Changing your approach
According to Rowland, there are four key ways leaders can improve their approach to difficult conversations.
Strive to see difficult conversations as a resource. Difficult conservations can improve performance by surfacing challenging, emotionally fraught issues, Rowland explains. For instance, one client she worked with recalls using a conversation about restructuring to gather important feedback and "build the levels of trust and openness among [her] team."
Learn to regulate your emotional response. It is not possible, or healthy, for leaders to suppress their emotions completely. But leaders should strive to use their emotions in a constructive way to ensure they are heard.

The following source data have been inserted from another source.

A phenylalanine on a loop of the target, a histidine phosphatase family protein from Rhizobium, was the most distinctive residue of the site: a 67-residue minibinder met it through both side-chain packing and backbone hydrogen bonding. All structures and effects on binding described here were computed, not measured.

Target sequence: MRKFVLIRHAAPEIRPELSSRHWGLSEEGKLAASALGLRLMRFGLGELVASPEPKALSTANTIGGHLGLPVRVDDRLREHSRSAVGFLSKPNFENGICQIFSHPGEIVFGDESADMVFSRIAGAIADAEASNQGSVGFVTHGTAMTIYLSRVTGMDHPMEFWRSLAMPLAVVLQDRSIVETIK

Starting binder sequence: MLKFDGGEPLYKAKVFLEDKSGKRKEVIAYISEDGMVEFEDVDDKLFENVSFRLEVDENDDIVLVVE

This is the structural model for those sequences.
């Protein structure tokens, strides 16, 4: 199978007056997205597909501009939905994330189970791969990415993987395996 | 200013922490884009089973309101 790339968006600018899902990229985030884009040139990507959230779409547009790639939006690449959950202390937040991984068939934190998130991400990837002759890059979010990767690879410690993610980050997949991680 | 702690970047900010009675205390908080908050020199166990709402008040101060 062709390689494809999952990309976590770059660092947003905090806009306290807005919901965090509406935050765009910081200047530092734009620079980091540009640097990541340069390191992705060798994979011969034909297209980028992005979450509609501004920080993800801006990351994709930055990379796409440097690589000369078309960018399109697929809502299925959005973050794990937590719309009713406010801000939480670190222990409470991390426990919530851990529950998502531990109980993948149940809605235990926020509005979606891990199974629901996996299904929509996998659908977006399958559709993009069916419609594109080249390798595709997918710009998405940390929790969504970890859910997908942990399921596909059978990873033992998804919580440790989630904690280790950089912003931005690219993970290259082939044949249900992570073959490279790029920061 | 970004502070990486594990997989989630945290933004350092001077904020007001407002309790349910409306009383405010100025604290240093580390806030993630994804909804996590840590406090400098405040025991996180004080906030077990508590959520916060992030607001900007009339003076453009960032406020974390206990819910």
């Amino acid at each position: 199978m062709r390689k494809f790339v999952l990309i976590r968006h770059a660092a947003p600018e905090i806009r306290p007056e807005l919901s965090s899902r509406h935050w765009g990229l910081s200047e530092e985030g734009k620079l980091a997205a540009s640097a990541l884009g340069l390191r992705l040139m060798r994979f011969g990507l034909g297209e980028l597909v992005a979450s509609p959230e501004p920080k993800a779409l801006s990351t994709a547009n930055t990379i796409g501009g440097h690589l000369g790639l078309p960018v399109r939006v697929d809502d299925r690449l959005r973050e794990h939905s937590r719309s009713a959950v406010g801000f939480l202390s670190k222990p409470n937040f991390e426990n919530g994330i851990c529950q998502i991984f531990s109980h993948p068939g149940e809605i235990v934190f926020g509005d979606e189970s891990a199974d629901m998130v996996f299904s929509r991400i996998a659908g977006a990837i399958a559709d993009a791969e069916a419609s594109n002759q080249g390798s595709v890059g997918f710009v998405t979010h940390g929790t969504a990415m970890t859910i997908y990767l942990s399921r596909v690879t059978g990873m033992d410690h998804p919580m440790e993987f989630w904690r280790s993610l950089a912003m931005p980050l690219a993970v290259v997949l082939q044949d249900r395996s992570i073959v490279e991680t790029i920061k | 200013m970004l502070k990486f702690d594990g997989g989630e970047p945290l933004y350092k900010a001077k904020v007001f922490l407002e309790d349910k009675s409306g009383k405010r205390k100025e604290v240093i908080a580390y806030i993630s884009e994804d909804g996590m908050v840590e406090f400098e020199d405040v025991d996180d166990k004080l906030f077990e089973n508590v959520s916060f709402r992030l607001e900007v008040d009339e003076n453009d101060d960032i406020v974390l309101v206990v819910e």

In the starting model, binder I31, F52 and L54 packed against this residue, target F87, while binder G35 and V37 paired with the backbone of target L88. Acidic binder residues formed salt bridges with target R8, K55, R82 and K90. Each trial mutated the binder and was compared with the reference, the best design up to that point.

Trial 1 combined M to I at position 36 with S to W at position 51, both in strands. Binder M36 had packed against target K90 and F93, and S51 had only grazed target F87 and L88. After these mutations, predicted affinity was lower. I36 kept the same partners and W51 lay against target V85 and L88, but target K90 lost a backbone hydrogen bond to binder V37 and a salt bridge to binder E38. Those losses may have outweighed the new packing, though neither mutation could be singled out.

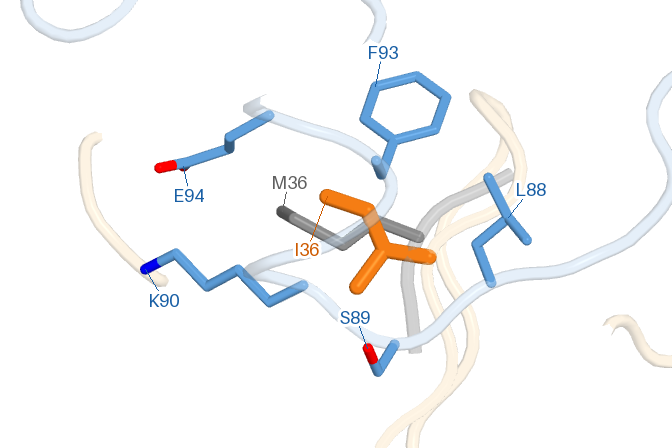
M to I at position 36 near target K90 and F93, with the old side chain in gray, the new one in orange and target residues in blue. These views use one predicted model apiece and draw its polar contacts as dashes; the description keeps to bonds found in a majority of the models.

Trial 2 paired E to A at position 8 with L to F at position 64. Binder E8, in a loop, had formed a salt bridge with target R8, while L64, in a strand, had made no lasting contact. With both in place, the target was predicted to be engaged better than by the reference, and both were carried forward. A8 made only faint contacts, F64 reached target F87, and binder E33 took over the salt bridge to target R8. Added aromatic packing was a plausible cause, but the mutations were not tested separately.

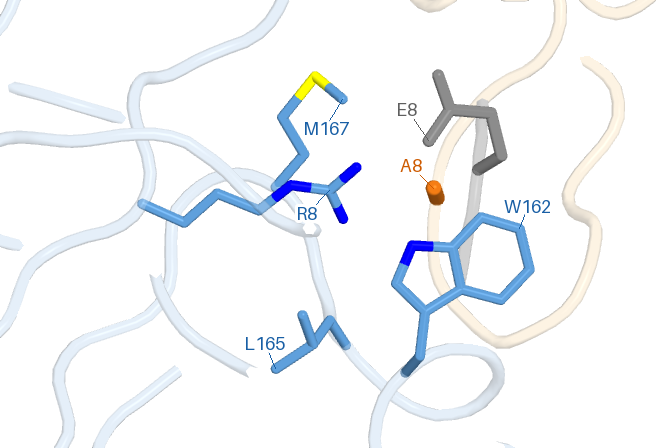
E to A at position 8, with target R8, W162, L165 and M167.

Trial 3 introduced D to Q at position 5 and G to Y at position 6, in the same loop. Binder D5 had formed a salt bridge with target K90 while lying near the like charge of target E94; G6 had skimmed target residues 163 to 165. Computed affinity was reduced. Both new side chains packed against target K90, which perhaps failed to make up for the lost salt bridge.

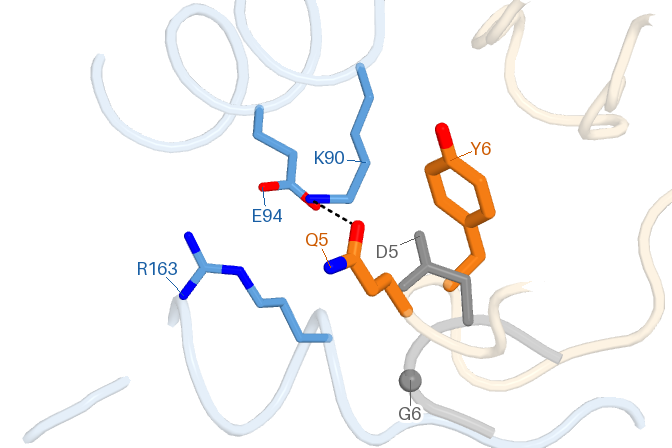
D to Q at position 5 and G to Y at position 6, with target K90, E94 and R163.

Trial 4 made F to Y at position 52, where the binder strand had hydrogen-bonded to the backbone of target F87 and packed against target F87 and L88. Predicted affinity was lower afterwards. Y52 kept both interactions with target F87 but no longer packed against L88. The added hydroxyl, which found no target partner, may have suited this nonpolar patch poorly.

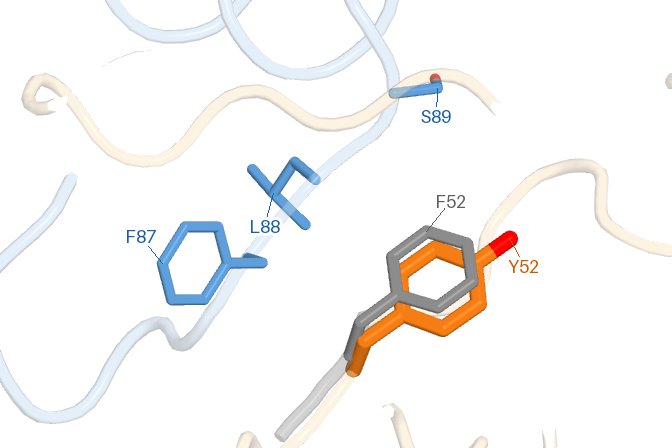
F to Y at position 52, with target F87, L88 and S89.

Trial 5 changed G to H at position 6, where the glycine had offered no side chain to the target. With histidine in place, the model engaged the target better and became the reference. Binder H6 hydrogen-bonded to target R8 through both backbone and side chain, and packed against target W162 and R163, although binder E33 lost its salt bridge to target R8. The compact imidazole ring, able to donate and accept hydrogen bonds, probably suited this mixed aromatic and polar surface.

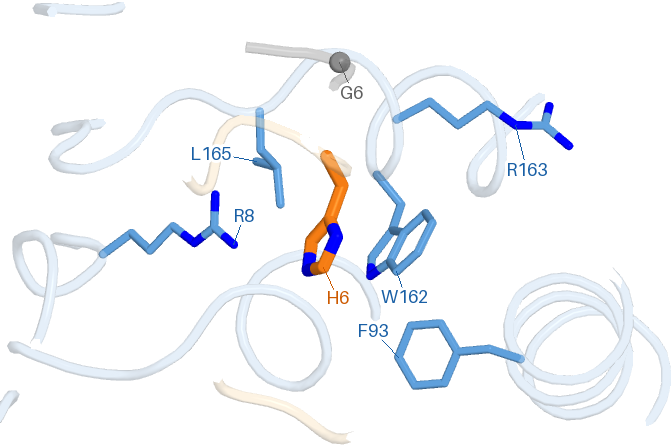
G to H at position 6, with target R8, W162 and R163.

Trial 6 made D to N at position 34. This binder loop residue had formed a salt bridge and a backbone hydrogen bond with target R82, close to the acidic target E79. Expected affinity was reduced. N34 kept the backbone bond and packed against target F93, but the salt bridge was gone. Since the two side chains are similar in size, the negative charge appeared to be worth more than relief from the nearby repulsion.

Tell it like it is, with compassion. Leaders need to balance "advocacy with inquiry," Rowland writes. When a difficult conversation prompts resistance from members of a team, it is important to be clear that that a decision is final—while still being respectful.
Build a psychological safety net. Take extra steps to make sure team members are comfortable during difficult conversations, Rowland advises. One leader she worked with recalls using appreciation and discussion aids to gather feedback from a new team he had just joined. He said to the team, "You've got hundreds of years of experience between you. I've got none. I want you to help me understand what's going well and what's not going so well."
What is the takeaway, according to Rowland? "Safety is perilous, and difficulty is strengthening" (Rowland, Harvard Business Review, 4/8).